Walking into the office of an American ambassador in a foreign capital is like opening that proverbial box of chocolates — you never know what you’re going to get. More than half of our ambassadors are career diplomats. Most are insightful professionals who easily measure up to their colleagues from other countries. Then there are the amateurs. Many are pleasant enough, but few are either trained or interested in the practice of diplomacy. This separates them from ambassadors representing more diplomatically sophisticated countries like Britain, France, Sweden, China, Germany, South Korea, Russia, the Netherlands, and Japan. In those countries, important posts are reserved for experienced diplomats, not handed out as political sugarplums.

Over the last half-century, about 30 percent of American ambassadors have been political appointees rather than members of the foreign service. Many were nominated after giving or raising money to help a presidential campaign. Barack Obama, maintaining a pattern set by his predecessors, named three dozen of his campaign fund-raisers to ambassadorial posts. His ambassadors to Britain, Singapore, and New Zealand each raised more than $1 million for him.

Trump has exceeded all recent presidents in his use of ambassadorial appointments for political payoffs.
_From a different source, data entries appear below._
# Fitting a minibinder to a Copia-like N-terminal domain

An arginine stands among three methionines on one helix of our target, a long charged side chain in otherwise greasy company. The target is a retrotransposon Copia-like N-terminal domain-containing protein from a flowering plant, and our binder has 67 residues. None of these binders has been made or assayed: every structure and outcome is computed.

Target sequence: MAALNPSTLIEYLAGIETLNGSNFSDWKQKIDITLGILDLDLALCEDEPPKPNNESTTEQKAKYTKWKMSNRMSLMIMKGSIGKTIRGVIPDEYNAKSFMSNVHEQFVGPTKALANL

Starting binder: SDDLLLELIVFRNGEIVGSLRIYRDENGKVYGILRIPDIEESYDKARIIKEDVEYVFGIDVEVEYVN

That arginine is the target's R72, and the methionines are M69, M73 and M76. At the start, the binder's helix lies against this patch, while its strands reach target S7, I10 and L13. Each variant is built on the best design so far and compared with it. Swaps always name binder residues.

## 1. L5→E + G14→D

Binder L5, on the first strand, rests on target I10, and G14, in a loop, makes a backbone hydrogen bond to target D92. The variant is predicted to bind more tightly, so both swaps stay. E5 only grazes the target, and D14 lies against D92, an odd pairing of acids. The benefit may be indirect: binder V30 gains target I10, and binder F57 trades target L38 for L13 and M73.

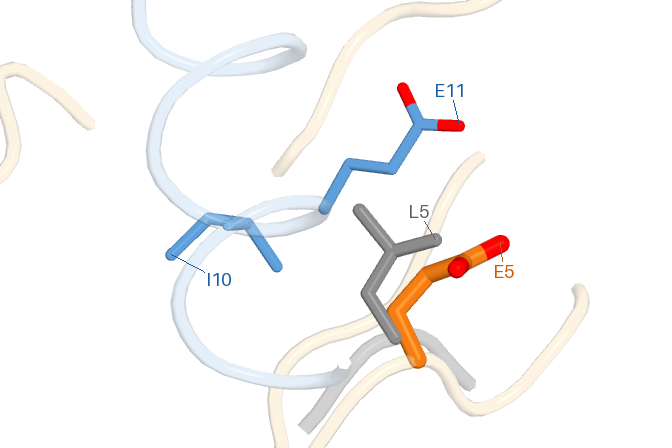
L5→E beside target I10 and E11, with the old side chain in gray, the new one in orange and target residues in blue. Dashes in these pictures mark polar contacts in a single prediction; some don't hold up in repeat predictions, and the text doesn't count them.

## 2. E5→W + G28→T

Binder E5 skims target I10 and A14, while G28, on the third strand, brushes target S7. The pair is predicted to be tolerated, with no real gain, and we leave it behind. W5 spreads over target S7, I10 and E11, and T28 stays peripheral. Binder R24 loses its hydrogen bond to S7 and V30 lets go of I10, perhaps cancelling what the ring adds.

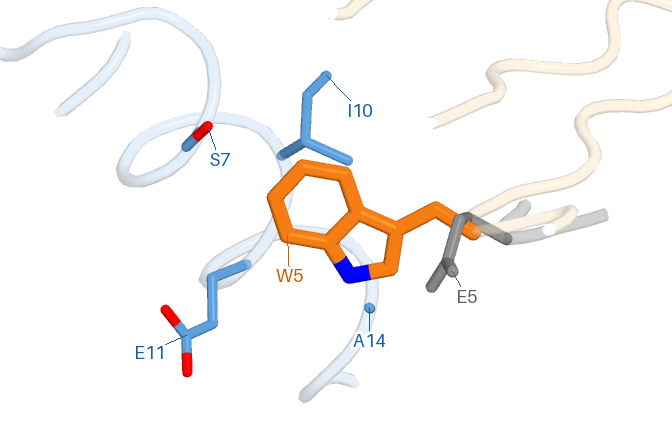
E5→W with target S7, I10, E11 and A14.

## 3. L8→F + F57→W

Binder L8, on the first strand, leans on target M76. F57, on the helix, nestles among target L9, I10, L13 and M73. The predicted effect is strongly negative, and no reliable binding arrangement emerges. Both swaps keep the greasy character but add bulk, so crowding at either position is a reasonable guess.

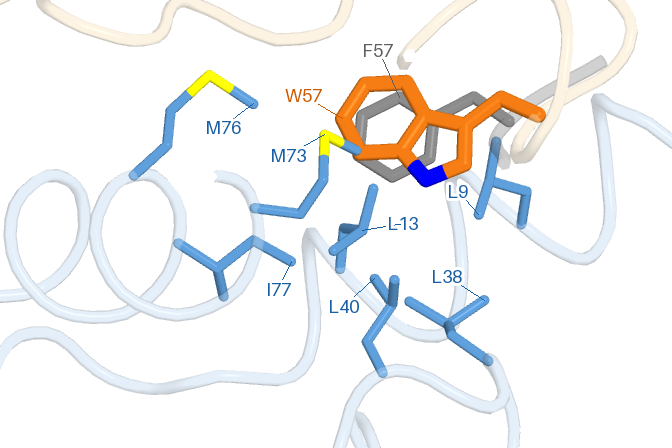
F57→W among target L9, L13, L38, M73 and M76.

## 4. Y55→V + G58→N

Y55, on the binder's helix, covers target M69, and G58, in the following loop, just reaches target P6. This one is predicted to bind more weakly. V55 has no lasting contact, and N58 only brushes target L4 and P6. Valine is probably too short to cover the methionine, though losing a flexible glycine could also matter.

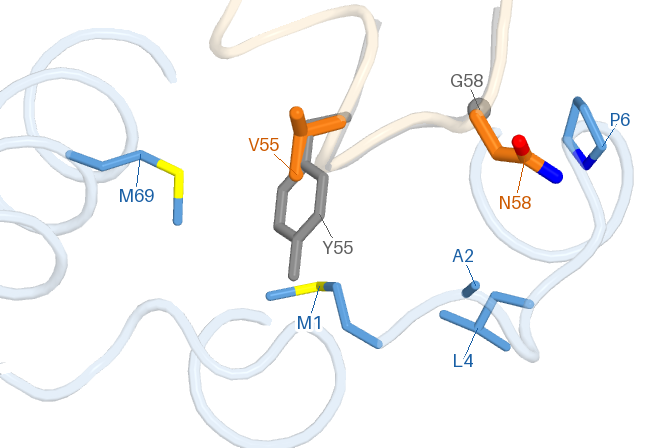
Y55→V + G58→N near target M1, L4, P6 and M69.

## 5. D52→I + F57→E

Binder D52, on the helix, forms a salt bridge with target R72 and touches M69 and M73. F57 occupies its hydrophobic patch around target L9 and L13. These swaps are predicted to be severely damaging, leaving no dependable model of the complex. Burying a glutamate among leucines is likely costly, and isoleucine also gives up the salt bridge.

Soon after taking office, he nominated 14 donors to ambassadorships; their average contribution to his inaugural committee was $350,000. Overall, about 43 percent of the ambassadors Trump nominated were political appointees. Among the ambassadors who gave or raised at least $1 million for Trump are Gordon Sondland, an Oregon hotelier who became ambassador to the European Union; Woody Johnson, owner of the New York Jets and our ambassador to Britain; and Kelly Craft, who has “gold” status at Trump Hotels, our ambassador to the United Nations.

Trump’s escalating abuse of this already corrupted system has focused attention on the need to change it. “The practice of auctioning off American diplomacy to the highest bidder must end,” Senator Elizabeth Warren declared during her presidential campaign. Yet even she has voted to confirm lightly qualified campaign donors. So have all senators. The tradition of political ambassadorships is deeply rooted in Washington. Both parties recognize its value in attracting top-echelon campaign donors. It will be hard for Biden to abandon.

Not every one of our nearly 200 ambassadors must be a professional diplomat. Highly qualified outsiders have been glittering figures in American diplomatic history. Senator Mike Mansfield had immersed himself in Asian history and politics for decades before becoming our longest-serving ambassador to Japan. Professor John Kenneth Galbraith cut a towering figure in India. But a real estate developer like our current ambassador to Belgium, and a designer of high-end handbags like our ambassador to South Africa, are in another category. Senior diplomats have spent their careers learning how best to promote national interests. Every day an amateur ambassador is on the job represents a lost opportunity for the United States in an increasingly competitive world.

“An ambassador should be a trained theologian, should be well-versed in Aristotle and Plato, and should be able at a moment’s notice to solve the most abstruse problems in correct dialectical form; he should also be expert in mathematics, architecture, music, civics, and civil and canon law,” the Venetian diplomat Ottaviano Maggi wrote 400 years ago. “While being a trained classical scholar, a historian, a geographer, and an expert in military science, he must also have a cultured taste for poetry.” That may set the bar too high for Biden’s incoming crop of ambassadors. Many of those named by recent presidents, though, set the bar too low.

Biden will have to decide whether it still makes sense for so many of our ambassadors to be amateurs. Contributors who wrote big campaign checks are presumably now elbowing for a chance to feed at the ambassadorial trough. Biden will make a lasting contribution to American diplomacy if he sends them away hungry.

Stephen Kinzer is a senior fellow at the Watson Institute for International and Public Affairs at Brown University.